(Source data)
○ ○ ○ ○ ○

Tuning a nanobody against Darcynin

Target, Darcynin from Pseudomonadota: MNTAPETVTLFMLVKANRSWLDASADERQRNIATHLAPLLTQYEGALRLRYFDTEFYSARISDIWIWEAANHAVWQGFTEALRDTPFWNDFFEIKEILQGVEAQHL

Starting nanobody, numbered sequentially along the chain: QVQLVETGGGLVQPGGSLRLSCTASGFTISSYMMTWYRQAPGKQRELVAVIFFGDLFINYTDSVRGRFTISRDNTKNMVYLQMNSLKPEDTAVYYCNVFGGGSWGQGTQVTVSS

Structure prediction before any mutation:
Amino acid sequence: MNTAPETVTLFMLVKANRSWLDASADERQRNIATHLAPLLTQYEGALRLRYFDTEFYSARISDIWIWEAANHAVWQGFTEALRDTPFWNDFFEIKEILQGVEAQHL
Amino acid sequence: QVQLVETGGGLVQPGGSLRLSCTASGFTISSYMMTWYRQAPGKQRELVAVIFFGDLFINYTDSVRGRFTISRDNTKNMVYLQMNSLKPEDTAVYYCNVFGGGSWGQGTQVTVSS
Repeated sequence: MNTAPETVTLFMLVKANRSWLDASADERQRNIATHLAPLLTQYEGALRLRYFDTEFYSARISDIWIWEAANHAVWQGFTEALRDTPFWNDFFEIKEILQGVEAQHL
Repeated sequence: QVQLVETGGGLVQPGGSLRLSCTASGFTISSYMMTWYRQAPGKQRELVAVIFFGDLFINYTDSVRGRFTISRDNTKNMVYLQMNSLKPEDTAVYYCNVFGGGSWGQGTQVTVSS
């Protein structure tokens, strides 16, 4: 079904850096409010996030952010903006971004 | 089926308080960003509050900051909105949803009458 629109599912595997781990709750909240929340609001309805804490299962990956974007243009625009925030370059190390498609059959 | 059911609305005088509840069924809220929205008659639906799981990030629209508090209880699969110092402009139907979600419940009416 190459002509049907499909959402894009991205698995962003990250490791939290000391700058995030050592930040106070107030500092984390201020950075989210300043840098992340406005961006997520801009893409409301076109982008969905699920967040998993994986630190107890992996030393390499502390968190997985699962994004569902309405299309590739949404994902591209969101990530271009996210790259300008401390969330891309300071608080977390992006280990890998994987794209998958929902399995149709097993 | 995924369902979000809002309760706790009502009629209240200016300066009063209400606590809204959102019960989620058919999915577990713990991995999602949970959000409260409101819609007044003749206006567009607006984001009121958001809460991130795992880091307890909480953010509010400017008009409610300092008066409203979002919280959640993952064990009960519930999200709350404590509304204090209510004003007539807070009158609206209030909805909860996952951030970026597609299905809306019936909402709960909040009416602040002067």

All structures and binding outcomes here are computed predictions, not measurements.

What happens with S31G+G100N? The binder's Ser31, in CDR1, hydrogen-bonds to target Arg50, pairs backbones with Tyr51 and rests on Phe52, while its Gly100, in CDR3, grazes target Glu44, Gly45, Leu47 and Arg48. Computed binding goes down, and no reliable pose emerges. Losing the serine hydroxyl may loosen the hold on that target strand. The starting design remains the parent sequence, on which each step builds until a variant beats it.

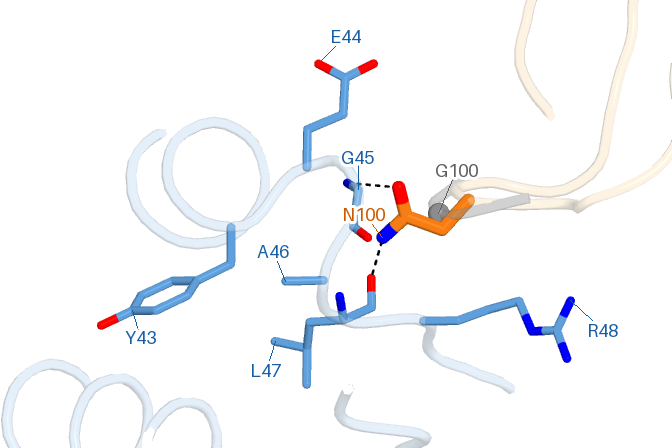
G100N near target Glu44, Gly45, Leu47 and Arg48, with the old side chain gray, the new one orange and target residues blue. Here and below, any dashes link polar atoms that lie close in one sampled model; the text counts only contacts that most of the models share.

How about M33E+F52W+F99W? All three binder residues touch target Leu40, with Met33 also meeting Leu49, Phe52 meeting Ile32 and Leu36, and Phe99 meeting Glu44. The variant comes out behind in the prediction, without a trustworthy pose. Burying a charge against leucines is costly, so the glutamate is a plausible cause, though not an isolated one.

○ ○ ○ ○ ○

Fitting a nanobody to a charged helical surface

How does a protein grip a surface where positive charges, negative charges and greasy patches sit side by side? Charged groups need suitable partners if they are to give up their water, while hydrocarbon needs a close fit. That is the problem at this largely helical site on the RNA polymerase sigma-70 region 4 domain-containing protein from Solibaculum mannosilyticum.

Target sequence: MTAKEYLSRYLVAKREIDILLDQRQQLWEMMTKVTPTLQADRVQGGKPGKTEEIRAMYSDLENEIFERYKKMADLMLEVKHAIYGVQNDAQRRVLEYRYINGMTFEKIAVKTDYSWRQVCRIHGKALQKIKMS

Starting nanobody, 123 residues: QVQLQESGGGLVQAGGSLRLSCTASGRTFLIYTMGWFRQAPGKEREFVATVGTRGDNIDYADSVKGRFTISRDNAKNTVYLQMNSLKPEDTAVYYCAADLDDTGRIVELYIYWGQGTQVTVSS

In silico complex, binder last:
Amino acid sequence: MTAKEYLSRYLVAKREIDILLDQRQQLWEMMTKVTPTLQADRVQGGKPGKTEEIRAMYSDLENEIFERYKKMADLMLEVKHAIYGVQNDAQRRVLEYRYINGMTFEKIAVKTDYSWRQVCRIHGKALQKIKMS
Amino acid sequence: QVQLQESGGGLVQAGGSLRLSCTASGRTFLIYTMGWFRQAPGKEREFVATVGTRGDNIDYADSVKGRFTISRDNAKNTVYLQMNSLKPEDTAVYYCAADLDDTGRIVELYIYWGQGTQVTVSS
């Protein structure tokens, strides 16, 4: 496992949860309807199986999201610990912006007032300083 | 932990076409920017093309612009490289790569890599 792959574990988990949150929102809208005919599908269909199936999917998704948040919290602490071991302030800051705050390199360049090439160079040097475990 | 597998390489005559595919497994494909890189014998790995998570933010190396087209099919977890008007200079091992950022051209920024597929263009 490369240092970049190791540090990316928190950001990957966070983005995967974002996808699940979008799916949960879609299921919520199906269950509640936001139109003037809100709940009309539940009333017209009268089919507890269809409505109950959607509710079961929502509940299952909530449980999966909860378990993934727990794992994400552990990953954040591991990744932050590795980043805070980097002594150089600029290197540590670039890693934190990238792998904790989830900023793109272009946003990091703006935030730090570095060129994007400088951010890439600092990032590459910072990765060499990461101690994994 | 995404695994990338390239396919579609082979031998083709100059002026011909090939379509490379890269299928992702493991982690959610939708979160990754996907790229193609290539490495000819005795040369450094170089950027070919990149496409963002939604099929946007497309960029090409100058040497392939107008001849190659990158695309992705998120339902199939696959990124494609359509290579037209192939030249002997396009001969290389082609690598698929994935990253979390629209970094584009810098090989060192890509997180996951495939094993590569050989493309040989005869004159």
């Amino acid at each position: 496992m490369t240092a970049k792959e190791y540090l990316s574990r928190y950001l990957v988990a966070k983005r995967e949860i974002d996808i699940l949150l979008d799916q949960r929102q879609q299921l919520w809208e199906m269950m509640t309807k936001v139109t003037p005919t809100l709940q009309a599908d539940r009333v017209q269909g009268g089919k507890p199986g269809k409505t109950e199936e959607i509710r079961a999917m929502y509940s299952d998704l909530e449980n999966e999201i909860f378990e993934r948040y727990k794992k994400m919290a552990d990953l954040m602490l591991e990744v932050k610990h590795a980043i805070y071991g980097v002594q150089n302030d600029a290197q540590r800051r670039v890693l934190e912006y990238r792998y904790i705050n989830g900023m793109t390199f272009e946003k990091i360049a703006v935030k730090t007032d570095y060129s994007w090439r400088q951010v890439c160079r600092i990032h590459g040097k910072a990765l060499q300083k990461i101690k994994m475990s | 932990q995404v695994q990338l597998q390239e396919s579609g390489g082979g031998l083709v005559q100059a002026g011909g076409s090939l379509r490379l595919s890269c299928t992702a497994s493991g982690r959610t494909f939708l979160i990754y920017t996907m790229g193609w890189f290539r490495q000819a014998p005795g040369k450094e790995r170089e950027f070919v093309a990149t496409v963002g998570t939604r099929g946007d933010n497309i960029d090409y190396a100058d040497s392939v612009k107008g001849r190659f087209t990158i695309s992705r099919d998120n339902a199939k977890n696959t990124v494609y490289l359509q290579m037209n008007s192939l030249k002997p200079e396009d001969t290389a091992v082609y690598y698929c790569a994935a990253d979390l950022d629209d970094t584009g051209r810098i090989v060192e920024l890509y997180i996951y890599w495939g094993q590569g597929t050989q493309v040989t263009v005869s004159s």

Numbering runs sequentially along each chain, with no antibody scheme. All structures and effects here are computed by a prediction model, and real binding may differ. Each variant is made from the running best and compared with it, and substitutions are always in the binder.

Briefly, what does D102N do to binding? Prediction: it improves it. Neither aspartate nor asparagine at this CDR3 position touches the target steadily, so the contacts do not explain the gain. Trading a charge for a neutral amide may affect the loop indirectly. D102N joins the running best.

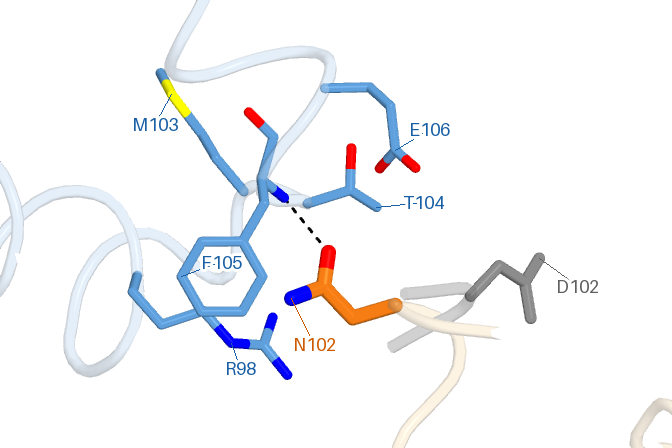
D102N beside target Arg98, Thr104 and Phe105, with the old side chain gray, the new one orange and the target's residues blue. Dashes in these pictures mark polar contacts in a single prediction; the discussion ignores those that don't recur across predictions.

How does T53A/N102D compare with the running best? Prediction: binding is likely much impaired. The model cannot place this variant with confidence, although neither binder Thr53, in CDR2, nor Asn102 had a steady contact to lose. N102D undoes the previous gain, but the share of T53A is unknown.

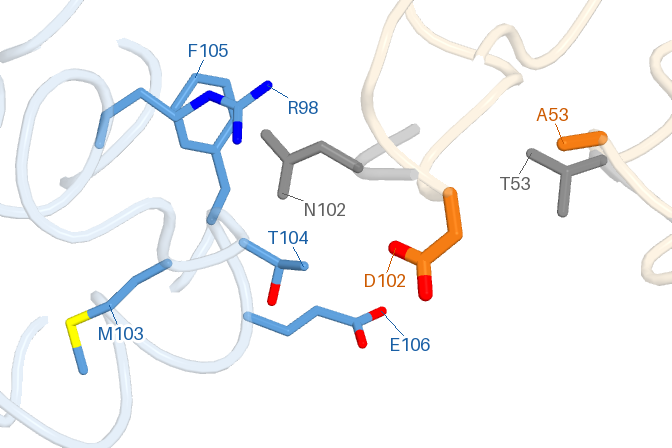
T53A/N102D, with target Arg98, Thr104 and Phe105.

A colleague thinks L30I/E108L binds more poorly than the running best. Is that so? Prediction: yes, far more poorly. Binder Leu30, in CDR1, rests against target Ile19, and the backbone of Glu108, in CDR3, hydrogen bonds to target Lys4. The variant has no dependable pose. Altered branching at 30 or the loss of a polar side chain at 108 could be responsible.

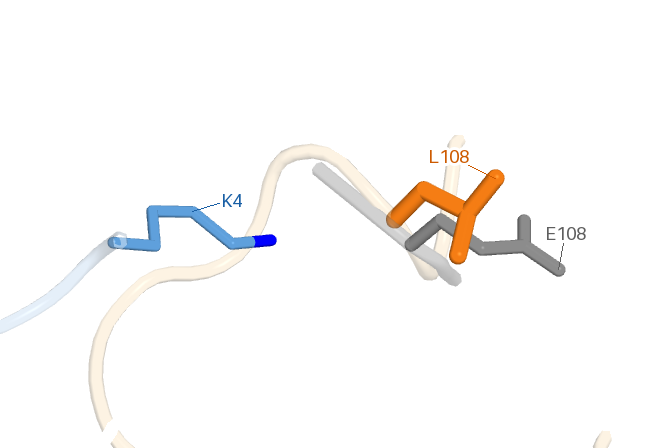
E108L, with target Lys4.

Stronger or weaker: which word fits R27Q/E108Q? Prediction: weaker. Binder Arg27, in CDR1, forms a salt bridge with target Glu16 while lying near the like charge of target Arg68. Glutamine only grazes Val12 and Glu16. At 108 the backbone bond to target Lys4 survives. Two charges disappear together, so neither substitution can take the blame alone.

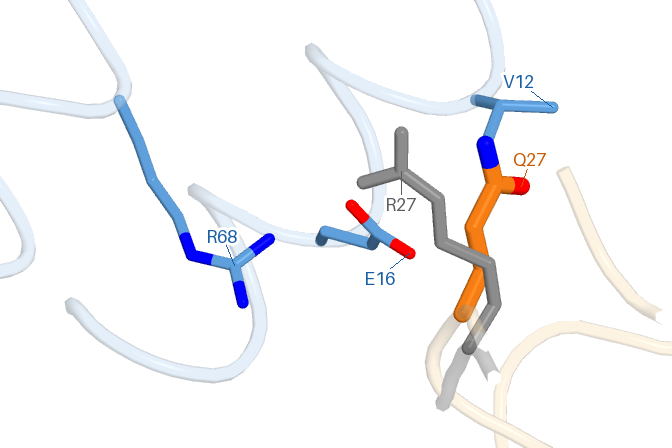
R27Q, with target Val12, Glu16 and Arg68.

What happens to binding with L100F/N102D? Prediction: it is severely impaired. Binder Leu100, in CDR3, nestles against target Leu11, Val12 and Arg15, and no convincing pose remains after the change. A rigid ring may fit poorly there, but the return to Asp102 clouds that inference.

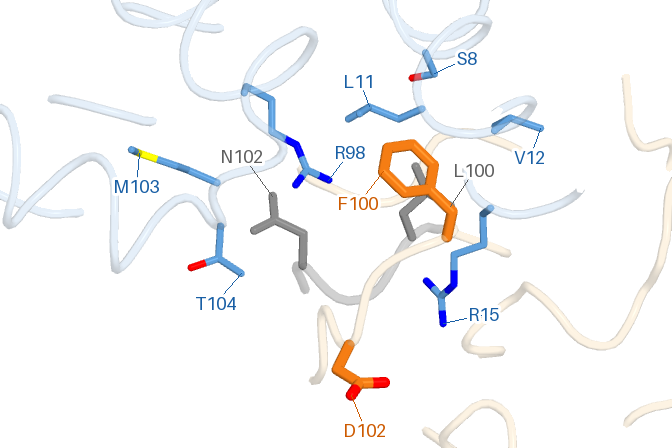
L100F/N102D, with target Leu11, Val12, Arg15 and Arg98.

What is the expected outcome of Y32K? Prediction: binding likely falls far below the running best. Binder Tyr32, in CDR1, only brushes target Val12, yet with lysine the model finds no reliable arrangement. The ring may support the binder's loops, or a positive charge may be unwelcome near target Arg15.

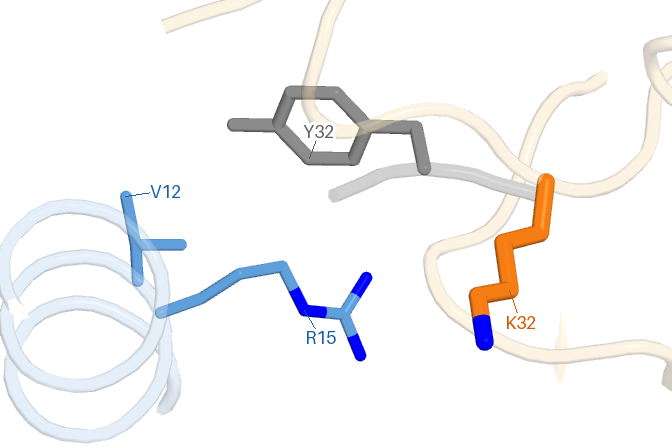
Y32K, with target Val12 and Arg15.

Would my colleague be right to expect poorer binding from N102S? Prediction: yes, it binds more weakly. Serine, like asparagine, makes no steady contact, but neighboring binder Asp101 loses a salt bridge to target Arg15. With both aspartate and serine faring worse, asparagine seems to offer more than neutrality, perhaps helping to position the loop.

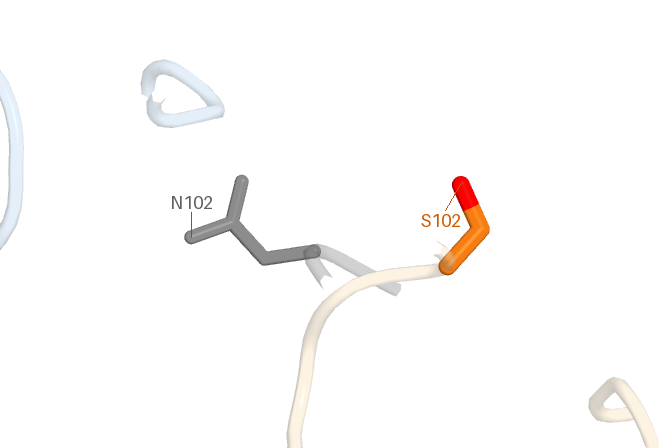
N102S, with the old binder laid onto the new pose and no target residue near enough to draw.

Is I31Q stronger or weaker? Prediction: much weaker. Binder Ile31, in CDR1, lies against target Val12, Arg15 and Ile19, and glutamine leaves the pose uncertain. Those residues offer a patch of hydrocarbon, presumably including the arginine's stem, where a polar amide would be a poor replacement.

○ ○ ○ ○ ○

Locate the lines above that contain "Repeated" and copy them.

Output of the task:
Repeated sequence: MNTAPETVTLFMLVKANRSWLDASADERQRNIATHLAPLLTQYEGALRLRYFDTEFYSARISDIWIWEAANHAVWQGFTEALRDTPFWNDFFEIKEILQGVEAQHL
Repeated sequence: QVQLVETGGGLVQPGGSLRLSCTASGFTISSYMMTWYRQAPGKQRELVAVIFFGDLFINYTDSVRGRFTISRDNTKNMVYLQMNSLKPEDTAVYYCNVFGGGSWGQGTQVTVSS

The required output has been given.